What is expected ::
Using the material below, state how many of its lines contain the string "onto", with no other words.

Given records ::
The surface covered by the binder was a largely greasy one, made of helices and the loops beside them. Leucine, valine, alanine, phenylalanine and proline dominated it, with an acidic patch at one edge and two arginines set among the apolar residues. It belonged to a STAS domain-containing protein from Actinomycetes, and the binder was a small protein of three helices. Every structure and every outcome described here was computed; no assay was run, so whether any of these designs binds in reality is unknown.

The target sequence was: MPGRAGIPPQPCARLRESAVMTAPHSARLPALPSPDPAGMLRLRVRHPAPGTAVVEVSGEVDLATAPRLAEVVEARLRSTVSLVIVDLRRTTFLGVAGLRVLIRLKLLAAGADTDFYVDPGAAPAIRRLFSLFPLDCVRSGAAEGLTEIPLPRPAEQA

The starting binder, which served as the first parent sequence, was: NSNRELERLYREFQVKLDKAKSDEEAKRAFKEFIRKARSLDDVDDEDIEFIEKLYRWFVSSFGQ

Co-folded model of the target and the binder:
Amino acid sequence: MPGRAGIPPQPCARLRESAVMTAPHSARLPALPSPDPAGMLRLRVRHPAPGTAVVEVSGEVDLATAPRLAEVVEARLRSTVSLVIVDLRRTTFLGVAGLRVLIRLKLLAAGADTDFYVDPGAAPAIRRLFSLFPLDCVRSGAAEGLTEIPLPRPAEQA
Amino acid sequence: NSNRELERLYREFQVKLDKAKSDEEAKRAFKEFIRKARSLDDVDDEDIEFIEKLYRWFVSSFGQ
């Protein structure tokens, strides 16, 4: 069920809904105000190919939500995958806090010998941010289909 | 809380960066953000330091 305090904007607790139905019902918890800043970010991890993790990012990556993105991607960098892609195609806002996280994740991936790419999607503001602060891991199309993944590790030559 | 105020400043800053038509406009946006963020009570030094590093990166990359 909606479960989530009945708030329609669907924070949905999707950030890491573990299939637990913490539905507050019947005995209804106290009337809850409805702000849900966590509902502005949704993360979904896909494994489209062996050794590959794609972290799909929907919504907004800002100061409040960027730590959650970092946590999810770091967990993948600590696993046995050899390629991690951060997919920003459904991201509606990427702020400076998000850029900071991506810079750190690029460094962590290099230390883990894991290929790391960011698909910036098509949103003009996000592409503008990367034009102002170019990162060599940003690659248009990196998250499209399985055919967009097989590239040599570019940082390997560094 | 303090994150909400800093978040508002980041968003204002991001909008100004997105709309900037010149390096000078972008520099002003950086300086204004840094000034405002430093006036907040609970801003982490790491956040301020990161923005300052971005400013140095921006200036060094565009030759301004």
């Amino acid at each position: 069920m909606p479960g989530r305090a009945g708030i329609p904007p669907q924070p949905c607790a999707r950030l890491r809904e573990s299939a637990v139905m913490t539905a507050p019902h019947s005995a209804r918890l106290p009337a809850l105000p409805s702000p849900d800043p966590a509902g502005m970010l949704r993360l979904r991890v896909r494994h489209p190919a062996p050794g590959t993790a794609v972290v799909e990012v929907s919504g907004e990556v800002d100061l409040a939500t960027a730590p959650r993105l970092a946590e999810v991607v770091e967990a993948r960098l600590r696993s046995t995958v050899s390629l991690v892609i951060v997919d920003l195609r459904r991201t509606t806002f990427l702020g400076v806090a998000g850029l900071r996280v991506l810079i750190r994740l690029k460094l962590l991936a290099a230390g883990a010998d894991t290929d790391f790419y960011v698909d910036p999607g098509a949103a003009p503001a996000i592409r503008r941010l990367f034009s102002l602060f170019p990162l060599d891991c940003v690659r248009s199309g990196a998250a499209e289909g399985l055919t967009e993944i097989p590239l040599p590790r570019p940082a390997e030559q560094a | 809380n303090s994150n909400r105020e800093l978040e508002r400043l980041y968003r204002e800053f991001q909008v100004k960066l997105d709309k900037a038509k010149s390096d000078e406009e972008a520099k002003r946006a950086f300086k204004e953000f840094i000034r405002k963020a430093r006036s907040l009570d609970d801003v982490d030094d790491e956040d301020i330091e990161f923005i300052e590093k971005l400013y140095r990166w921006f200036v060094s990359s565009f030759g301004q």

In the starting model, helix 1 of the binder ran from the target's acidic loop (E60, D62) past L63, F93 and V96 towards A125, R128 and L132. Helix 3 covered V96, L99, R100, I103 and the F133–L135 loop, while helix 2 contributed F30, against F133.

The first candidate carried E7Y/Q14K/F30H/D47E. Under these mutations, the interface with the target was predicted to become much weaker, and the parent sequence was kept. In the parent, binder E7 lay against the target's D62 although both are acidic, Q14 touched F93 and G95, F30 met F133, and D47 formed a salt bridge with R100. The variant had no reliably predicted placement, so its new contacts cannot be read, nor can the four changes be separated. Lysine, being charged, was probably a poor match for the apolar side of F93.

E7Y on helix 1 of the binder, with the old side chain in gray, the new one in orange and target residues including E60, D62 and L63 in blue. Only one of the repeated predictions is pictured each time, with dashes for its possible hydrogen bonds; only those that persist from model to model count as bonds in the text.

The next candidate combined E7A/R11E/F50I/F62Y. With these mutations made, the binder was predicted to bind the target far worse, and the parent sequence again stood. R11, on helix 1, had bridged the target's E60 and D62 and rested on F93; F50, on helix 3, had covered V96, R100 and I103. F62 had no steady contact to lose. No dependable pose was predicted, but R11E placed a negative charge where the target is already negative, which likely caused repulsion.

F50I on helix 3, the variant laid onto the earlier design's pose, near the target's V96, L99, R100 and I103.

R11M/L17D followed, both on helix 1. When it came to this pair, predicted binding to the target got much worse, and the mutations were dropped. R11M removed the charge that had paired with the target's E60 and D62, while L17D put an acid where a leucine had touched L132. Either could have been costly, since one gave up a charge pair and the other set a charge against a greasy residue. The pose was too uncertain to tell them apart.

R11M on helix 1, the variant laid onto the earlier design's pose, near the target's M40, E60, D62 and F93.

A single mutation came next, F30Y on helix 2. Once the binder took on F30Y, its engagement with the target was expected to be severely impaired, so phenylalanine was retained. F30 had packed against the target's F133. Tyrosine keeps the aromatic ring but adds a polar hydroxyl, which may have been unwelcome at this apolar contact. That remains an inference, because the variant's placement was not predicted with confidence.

Answer to the problem ::
2